Le corps des Suisses en nue-propriété ?
Depuis près de deux décennies, Verts et radicaux, Luc Recordon et Félix Gutzwiller, militent activement pour un accès ouvert au commerce du vivant. Dernière trouvaille en date, le consentement présumé sur l'air du "qui ne dit mot consent", adage diamétralement contraire à la doctrine juridique suisse pour qui le proverbe inverse "qui ne dit mot ne consent pas" seul prévaut.
Le problème éthique qui a retenu la main de nos conseillers aux Etats sur cette question réside, pour une part, dans la définition exacte de la notion de "mort". En effet, dans les cas des organes indispensables à l'existence, le coeur par exemple, les tissus se nécrosent sitôt survenu le décès, c'est pourquoi il a été nécessaire d'inventer la notion de "mort cérébrale" par opposition à celle de "mort": un patient au cerveau gelé mais au corps fonctionnant encore, naturellement ou artificiellement. Cette notion de mort cérébrale repose notamment sur une appréciation subjective de "qualité de vie" en cas de redémarrage surprise des fonctions cérébrales.
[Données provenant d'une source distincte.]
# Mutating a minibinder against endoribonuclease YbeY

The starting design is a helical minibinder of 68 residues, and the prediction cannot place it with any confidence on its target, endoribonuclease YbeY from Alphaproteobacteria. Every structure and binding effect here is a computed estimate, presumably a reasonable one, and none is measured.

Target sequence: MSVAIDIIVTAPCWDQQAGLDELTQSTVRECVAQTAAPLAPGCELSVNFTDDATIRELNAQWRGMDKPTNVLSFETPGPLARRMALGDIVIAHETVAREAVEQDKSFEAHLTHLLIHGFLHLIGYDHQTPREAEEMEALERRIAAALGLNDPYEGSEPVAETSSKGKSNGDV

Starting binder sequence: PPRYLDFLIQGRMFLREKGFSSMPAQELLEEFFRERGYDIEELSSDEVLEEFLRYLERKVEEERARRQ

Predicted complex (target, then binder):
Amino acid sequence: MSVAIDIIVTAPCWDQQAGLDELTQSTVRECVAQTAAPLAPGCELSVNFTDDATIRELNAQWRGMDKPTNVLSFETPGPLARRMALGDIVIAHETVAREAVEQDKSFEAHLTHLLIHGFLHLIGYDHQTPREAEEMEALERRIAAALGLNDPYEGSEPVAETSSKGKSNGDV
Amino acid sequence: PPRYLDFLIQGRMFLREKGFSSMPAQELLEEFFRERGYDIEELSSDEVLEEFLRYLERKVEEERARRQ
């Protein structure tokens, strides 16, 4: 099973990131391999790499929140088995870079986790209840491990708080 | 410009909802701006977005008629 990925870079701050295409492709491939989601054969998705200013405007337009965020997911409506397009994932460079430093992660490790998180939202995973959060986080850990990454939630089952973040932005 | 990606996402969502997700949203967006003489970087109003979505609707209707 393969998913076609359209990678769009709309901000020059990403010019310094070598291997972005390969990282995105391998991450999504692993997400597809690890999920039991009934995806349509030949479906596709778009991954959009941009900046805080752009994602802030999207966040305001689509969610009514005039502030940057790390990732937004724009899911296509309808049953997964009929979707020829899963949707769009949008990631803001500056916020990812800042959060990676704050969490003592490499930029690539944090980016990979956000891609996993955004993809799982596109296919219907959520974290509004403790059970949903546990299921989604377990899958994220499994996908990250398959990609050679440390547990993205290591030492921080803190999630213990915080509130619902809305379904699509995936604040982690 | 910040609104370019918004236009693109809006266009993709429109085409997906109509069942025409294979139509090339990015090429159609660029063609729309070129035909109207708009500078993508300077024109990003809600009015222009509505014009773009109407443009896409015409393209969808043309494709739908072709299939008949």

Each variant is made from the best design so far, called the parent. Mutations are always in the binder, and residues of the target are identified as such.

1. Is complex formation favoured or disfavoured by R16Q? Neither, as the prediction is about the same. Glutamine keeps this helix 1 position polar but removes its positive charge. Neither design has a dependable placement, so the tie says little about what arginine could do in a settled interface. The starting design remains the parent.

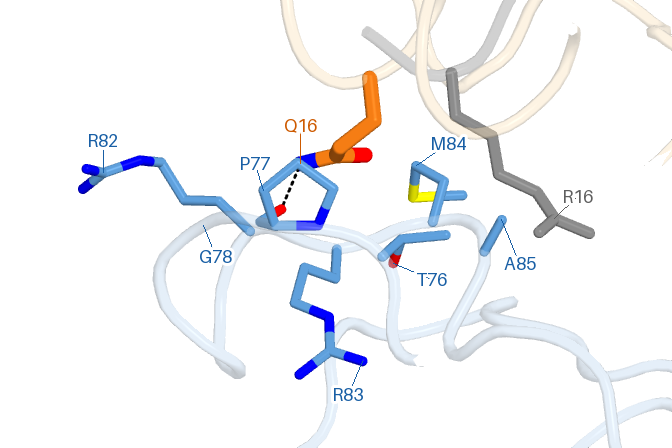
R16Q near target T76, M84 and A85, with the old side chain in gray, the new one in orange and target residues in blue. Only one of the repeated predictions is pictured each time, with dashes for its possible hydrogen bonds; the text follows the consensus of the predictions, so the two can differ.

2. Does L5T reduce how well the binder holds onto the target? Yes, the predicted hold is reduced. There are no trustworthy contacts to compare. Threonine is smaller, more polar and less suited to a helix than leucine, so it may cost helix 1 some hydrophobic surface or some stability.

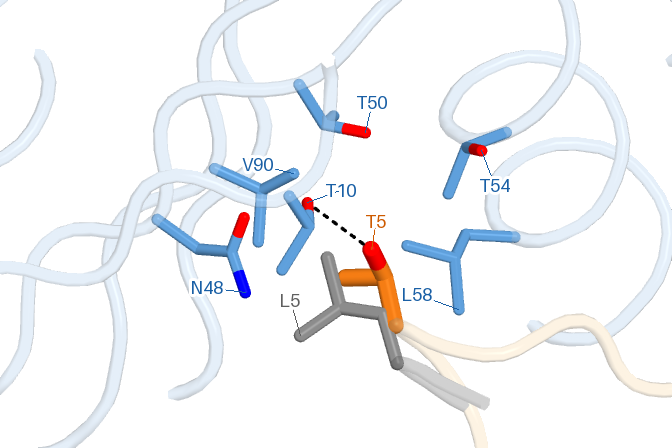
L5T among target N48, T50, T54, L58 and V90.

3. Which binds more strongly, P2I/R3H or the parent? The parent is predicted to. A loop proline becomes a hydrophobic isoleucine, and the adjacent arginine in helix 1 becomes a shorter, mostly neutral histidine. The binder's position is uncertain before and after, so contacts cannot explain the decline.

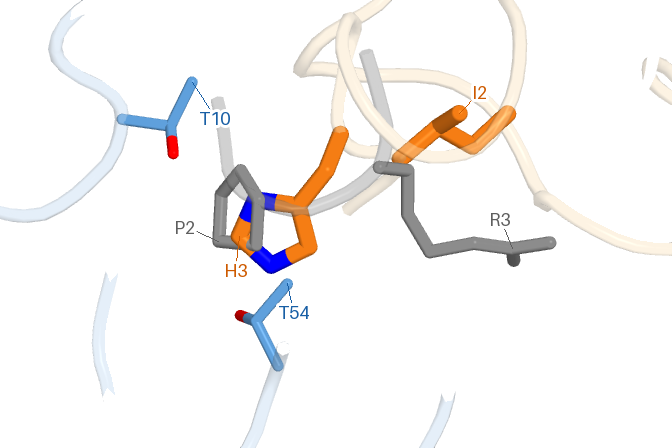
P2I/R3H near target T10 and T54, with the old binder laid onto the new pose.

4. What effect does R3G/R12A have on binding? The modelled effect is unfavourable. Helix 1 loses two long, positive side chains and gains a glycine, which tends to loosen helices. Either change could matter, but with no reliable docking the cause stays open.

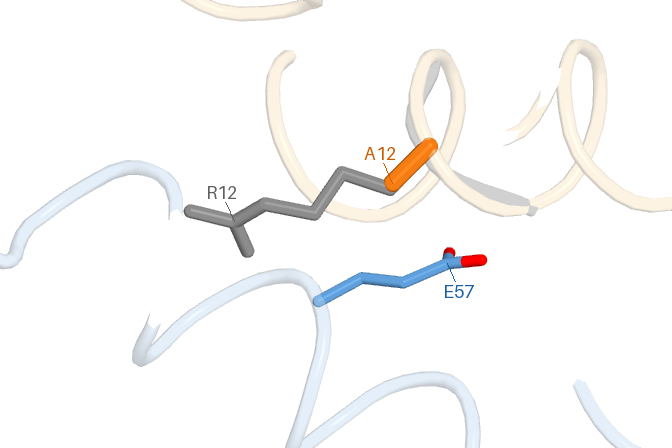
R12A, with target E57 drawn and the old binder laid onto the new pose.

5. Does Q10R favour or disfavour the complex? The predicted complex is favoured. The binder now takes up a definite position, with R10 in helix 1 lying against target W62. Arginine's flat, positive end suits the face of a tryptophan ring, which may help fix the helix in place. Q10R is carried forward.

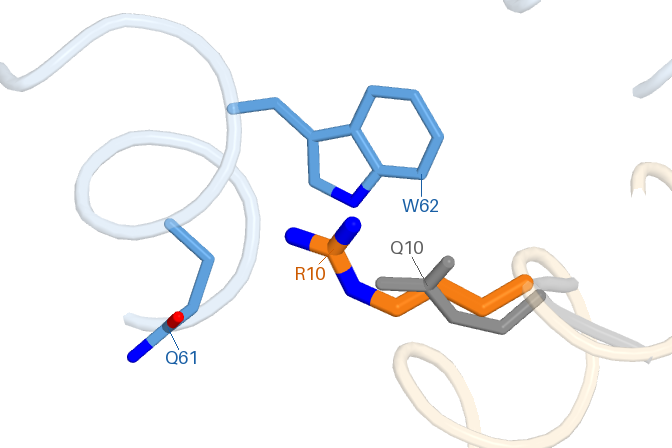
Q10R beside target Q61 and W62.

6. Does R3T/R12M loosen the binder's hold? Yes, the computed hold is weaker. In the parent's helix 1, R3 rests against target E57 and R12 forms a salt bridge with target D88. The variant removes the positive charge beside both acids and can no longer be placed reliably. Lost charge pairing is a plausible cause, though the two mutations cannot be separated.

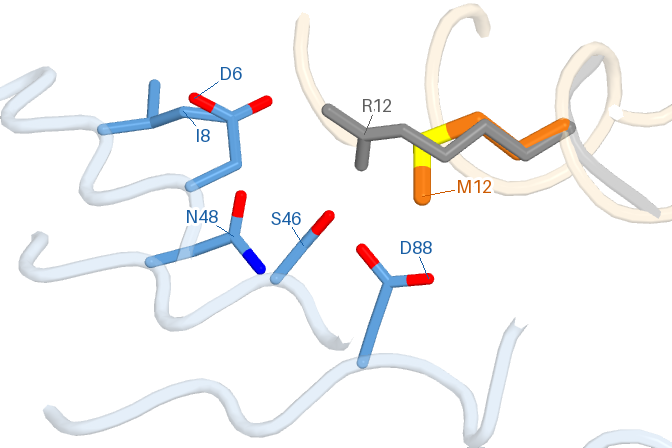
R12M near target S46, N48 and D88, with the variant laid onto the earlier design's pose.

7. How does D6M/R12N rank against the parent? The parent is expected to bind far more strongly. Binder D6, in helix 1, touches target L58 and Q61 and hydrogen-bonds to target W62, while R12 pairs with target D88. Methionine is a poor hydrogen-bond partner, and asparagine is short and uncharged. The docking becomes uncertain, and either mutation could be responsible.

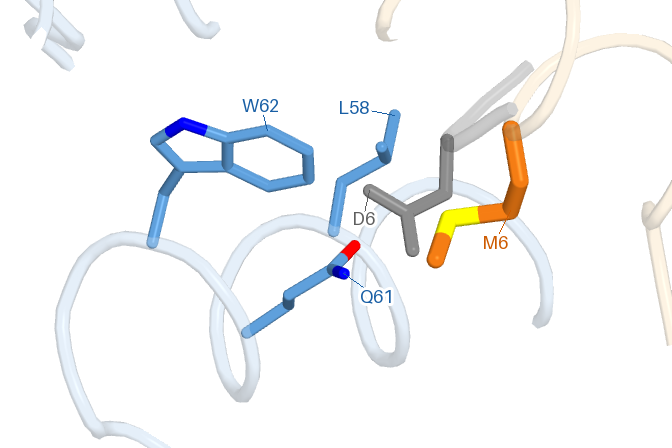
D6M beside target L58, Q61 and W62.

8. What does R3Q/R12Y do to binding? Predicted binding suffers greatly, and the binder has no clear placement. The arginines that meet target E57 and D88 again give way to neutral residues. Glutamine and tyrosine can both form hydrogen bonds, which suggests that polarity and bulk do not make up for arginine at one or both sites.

Des cas de réveil complet du patient au moment de la récolte de ses organes sont déjà survenus. Les études les plus récentes ont démontré que la reconnaissance de l'activité cérébrale n'en était, somme toute, qu'à ses balbutiements.
Bref, en clair, si vous avez un électroencéphalogramme plat, le diagnostic de mort cérébrale tombera et vous passerez dans la catégorie des donneurs potentiels sans qu'il soit fait plus d'efforts que cela pour vous récupérer. On vous pousse dans les bras de Charon pour qu'un malade, dont l'espérance de qualité de vie a été jugée meilleure que la vôtre, puisse profiter de vos pièces détachées.
Au vu des dernières avancées en termes de reconstruction d'organes par culture de cellules souches adultes et surtout au vu des problèmes liés au risque de rejet, la transplantation est à considérer comme une technologie du passé. L'intérêt est avant tout commercial, car, si la matière première, vos organes, est gratuite, la plomberie, quant à elle, est facturée comptant.
Autre problème éthique, l'obstacle du consentement des proches en cas de non détermination du "mort" durant sa vie. C'était d'ailleurs là l'objectif même de cette discrète tentative: court-circuiter l'avis des proches au cas où le parent (plus ou moins) défunt aurait oublié de se faire inscrire sur un registre de refus de don, et imposer légalement ce silence ou cet oubli au rang de consentement explicite.
Ce dernier point révèle une avidité sans fond de la part des plus brillants représentants élus des Pharmas, chirurgiens vedettes et autres compagnies d'assurance. Votre corps leur appartient, à tel point d'ailleurs que, si vous voulez vous en réserver la propriété, la jouissance et l'usufruit exclusifs, il faut pratiquement passer devant notaire. Clémenceau résumait cette pensée d'un mot:
"Rendez à César ce qui est à César... et tout est à César !"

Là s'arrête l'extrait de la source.